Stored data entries
-----

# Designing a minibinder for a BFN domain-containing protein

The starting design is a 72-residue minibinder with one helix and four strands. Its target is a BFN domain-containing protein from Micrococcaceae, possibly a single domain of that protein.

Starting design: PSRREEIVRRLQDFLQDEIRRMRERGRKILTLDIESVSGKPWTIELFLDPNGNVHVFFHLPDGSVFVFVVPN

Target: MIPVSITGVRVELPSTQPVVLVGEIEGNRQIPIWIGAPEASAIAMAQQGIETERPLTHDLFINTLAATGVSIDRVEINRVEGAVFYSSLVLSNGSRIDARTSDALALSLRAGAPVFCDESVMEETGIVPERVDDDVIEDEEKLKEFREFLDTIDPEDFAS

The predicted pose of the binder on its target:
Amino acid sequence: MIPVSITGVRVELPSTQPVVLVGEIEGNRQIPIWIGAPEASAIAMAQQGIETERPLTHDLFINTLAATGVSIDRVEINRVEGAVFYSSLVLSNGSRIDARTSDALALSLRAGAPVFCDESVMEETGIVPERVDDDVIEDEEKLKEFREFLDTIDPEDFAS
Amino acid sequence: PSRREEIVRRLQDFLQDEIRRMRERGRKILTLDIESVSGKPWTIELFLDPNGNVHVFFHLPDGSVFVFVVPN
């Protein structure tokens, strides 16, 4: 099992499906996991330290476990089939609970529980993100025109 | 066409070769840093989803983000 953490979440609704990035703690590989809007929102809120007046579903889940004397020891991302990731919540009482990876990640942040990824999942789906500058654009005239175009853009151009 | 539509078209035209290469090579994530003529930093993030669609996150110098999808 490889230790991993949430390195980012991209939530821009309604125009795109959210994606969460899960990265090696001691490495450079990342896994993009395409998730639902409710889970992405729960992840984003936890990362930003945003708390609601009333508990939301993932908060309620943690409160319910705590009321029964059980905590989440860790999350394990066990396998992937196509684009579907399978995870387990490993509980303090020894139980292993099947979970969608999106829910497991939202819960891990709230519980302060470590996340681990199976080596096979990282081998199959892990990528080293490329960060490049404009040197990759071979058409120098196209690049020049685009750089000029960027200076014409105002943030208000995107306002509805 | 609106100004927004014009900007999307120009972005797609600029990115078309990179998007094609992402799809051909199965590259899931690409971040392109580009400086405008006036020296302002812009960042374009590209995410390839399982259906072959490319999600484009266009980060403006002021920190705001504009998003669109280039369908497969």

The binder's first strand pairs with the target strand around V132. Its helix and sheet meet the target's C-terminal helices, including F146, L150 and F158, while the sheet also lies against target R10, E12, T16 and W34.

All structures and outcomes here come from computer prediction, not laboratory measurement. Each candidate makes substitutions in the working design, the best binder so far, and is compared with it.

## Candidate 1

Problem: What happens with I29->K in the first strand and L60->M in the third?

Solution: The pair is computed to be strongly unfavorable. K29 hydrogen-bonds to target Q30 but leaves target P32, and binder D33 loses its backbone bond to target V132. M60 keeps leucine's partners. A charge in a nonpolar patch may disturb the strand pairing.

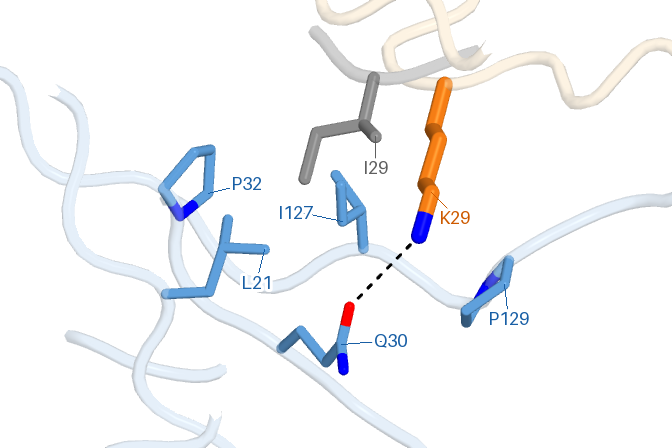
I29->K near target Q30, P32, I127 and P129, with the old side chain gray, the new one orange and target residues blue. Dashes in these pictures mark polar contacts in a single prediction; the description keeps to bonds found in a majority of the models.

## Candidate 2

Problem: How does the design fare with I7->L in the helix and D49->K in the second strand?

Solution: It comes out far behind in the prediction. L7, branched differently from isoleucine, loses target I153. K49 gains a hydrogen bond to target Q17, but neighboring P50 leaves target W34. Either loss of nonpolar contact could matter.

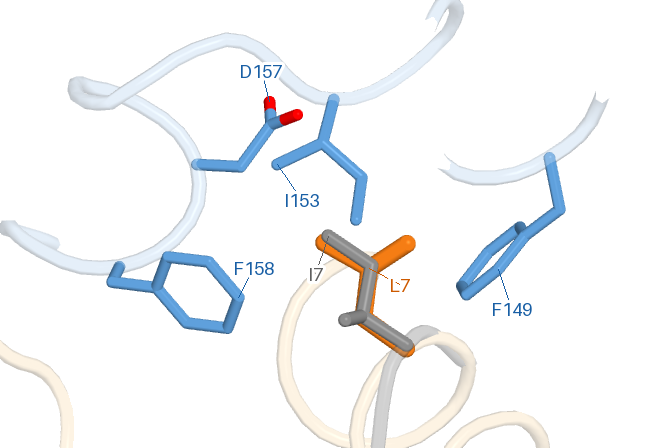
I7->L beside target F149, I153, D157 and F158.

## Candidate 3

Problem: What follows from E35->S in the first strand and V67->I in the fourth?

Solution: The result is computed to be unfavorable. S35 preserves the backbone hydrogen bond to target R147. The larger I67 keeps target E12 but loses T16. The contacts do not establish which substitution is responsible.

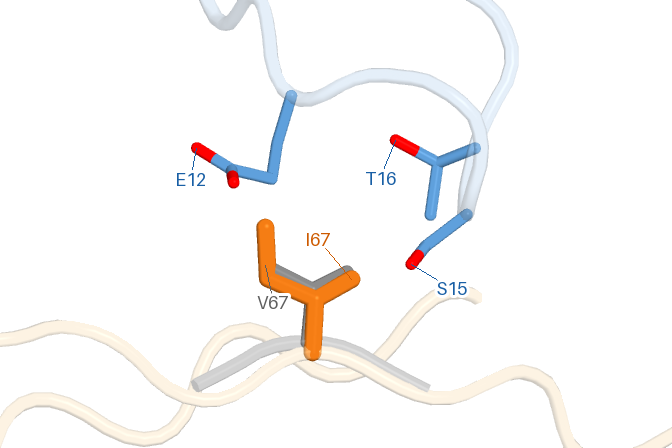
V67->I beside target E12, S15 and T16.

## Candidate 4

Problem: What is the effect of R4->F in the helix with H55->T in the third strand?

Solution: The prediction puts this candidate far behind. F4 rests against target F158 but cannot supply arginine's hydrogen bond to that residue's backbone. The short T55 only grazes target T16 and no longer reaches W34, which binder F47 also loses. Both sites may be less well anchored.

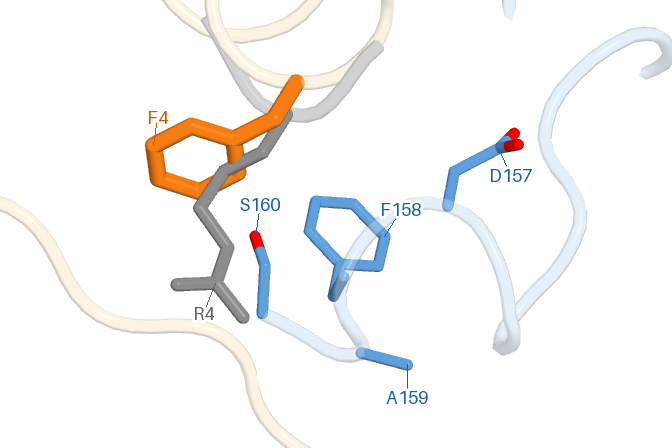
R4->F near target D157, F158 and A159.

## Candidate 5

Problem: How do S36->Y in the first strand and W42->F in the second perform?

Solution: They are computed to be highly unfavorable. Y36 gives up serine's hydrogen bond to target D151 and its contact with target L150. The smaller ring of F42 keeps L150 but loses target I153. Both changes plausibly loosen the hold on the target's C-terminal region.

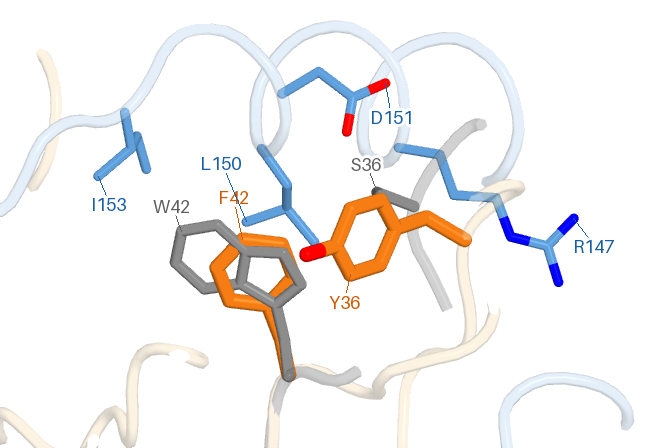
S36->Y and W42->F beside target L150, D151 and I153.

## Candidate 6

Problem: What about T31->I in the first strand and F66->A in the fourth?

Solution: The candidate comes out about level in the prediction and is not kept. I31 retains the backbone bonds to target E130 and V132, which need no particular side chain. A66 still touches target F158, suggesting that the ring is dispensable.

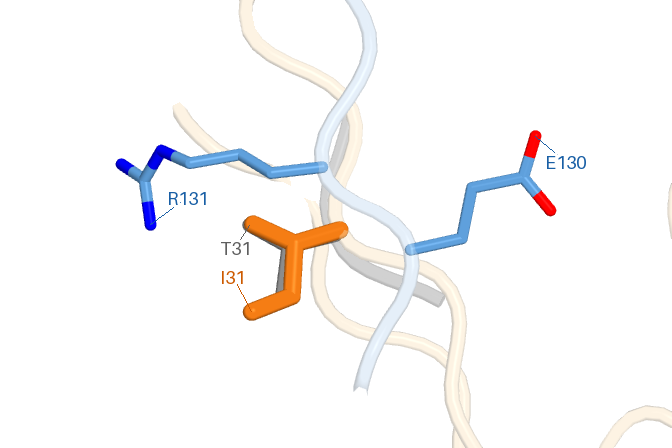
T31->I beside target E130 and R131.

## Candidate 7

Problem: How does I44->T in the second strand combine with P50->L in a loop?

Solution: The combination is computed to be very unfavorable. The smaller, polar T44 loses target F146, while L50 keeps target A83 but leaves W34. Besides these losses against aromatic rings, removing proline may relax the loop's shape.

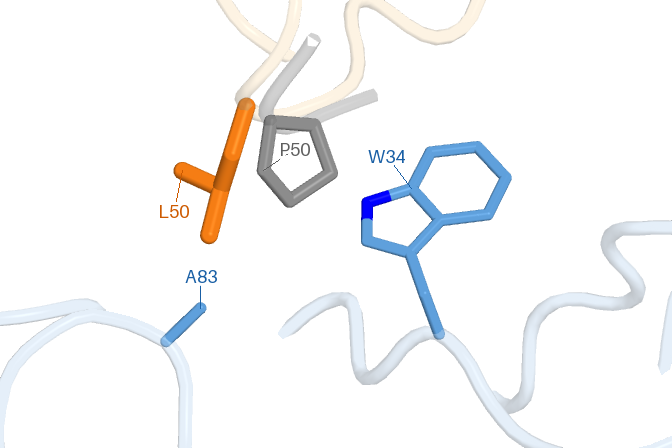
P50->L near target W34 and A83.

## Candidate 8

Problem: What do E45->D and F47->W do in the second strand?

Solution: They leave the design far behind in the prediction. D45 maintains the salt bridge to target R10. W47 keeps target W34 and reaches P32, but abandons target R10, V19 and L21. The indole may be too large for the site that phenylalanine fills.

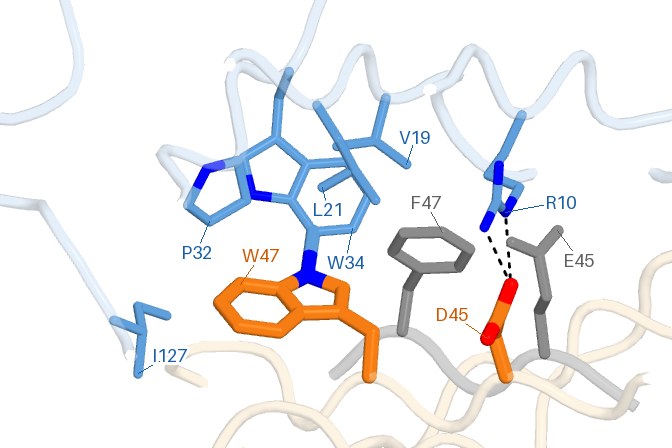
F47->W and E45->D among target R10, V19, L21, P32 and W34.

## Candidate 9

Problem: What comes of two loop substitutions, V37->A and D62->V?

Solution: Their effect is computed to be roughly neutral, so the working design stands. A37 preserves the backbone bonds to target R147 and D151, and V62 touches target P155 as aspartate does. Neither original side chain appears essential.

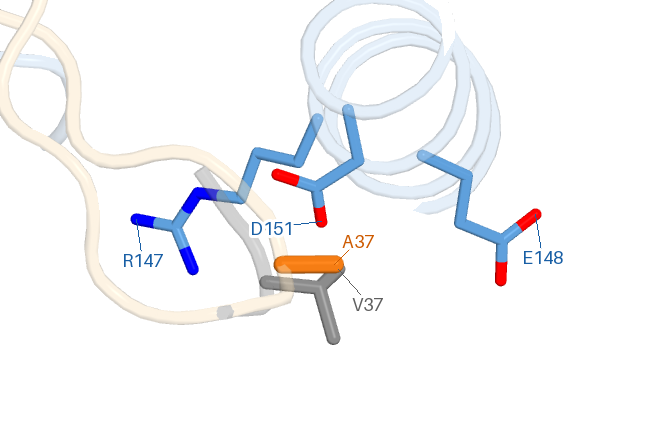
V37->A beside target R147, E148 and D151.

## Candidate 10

-----

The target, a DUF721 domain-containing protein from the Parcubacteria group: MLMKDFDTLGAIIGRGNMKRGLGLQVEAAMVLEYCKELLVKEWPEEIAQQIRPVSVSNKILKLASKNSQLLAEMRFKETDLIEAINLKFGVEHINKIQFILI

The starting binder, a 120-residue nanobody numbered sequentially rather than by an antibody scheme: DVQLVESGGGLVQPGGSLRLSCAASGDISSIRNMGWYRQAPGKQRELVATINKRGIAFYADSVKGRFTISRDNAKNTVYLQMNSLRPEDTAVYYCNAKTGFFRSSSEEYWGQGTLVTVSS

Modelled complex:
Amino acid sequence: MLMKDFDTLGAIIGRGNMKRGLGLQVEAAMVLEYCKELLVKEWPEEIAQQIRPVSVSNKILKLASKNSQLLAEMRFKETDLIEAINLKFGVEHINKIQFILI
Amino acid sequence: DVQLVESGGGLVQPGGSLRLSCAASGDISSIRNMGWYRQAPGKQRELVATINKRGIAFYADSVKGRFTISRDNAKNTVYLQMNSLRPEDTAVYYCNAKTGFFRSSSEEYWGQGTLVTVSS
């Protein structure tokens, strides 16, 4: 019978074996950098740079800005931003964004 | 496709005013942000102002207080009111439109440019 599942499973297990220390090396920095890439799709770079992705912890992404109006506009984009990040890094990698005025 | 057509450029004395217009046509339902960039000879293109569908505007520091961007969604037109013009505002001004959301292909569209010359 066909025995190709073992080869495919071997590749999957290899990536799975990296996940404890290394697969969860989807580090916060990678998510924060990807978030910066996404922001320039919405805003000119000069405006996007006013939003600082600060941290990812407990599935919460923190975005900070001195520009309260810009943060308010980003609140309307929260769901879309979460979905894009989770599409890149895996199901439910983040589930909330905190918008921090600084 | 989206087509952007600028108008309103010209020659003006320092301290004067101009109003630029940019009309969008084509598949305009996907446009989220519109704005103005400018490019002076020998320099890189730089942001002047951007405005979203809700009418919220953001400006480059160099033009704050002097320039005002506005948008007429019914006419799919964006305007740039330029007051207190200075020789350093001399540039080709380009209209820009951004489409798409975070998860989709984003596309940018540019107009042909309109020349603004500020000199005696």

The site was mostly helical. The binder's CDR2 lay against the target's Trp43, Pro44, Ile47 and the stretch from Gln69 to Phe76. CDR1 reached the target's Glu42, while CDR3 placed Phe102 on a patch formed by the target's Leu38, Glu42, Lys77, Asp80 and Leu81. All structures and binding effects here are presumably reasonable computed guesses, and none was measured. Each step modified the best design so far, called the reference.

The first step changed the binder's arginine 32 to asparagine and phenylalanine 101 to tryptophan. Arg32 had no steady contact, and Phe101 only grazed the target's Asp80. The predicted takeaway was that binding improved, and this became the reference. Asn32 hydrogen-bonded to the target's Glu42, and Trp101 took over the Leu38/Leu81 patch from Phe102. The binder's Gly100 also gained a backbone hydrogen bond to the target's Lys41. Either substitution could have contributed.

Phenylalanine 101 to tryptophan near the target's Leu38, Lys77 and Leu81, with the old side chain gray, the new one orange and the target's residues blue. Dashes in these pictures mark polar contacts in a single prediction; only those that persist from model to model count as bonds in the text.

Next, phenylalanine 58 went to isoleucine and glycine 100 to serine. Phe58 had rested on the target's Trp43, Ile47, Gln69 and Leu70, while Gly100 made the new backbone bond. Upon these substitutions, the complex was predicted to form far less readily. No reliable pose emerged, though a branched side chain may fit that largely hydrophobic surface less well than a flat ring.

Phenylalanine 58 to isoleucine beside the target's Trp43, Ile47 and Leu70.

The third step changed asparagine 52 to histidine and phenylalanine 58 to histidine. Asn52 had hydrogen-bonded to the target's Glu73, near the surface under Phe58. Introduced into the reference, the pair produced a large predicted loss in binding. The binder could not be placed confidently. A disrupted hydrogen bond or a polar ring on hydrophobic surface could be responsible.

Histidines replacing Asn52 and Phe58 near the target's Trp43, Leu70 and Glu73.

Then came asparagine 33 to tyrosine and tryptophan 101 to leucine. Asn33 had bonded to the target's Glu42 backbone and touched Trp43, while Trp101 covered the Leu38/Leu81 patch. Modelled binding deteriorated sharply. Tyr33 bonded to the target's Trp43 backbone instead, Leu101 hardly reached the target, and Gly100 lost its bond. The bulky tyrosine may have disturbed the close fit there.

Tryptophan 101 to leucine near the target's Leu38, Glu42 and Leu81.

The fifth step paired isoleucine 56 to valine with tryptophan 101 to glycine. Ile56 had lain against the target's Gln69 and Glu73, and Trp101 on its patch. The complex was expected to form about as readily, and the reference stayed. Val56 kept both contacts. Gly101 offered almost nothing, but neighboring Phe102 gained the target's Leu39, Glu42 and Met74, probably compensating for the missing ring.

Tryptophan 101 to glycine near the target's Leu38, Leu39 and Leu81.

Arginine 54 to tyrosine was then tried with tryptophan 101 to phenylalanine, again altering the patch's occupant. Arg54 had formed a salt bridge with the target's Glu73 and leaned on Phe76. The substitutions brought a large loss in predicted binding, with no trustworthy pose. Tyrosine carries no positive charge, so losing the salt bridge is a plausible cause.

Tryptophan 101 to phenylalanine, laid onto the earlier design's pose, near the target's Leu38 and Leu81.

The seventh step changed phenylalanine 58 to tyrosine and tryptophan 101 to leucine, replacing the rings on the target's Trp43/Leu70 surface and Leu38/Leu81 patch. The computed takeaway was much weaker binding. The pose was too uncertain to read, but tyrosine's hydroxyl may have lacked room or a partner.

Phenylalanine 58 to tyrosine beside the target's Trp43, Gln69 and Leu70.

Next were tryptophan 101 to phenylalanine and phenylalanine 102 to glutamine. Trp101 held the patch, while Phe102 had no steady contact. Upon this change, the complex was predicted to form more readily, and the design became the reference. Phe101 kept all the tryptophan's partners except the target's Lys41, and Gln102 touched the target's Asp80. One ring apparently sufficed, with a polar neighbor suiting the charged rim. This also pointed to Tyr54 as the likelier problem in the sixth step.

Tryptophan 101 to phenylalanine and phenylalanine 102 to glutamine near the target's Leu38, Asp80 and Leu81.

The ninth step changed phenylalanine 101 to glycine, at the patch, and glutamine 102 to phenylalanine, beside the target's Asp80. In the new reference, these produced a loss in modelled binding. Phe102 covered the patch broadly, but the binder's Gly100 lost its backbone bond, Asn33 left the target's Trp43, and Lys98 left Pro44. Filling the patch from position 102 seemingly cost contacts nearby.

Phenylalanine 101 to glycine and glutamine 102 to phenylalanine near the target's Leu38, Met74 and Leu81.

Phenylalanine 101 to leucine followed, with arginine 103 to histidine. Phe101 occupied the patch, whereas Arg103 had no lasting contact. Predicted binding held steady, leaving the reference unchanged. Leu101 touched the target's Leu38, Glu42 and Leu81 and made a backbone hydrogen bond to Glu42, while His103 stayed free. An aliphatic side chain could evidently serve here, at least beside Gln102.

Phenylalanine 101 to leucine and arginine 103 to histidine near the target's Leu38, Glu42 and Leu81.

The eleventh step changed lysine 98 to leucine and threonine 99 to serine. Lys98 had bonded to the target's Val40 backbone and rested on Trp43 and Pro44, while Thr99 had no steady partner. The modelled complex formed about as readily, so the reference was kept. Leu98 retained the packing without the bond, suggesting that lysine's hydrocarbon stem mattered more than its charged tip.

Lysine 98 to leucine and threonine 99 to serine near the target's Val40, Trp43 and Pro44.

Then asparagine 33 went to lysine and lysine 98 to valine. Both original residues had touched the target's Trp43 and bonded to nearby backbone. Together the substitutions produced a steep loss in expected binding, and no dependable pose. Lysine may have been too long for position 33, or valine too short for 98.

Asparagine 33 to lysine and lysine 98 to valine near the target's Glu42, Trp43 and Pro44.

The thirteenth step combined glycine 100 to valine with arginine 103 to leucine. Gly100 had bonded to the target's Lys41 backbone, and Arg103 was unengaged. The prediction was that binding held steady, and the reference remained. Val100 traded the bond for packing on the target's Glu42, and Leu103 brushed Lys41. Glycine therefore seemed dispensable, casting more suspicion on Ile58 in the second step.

-----

Problem
Write out exactly the lines above between the one with "R4->F near target D157, F158 and A159." and the one with "## Candidate 10", inclusive, with pictures left out.

Result of the exercise
R4->F near target D157, F158 and A159.

## Candidate 5

Problem: How do S36->Y in the first strand and W42->F in the second perform?

Solution: They are computed to be highly unfavorable. Y36 gives up serine's hydrogen bond to target D151 and its contact with target L150. The smaller ring of F42 keeps L150 but loses target I153. Both changes plausibly loosen the hold on the target's C-terminal region.

S36->Y and W42->F beside target L150, D151 and I153.

## Candidate 6

Problem: What about T31->I in the first strand and F66->A in the fourth?

Solution: The candidate comes out about level in the prediction and is not kept. I31 retains the backbone bonds to target E130 and V132, which need no particular side chain. A66 still touches target F158, suggesting that the ring is dispensable.

T31->I beside target E130 and R131.

## Candidate 7

Problem: How does I44->T in the second strand combine with P50->L in a loop?

Solution: The combination is computed to be very unfavorable. The smaller, polar T44 loses target F146, while L50 keeps target A83 but leaves W34. Besides these losses against aromatic rings, removing proline may relax the loop's shape.

P50->L near target W34 and A83.

## Candidate 8

Problem: What do E45->D and F47->W do in the second strand?

Solution: They leave the design far behind in the prediction. D45 maintains the salt bridge to target R10. W47 keeps target W34 and reaches P32, but abandons target R10, V19 and L21. The indole may be too large for the site that phenylalanine fills.

F47->W and E45->D among target R10, V19, L21, P32 and W34.

## Candidate 9

Problem: What comes of two loop substitutions, V37->A and D62->V?

Solution: Their effect is computed to be roughly neutral, so the working design stands. A37 preserves the backbone bonds to target R147 and D151, and V62 touches target P155 as aspartate does. Neither original side chain appears essential.

V37->A beside target R147, E148 and D151.

## Candidate 10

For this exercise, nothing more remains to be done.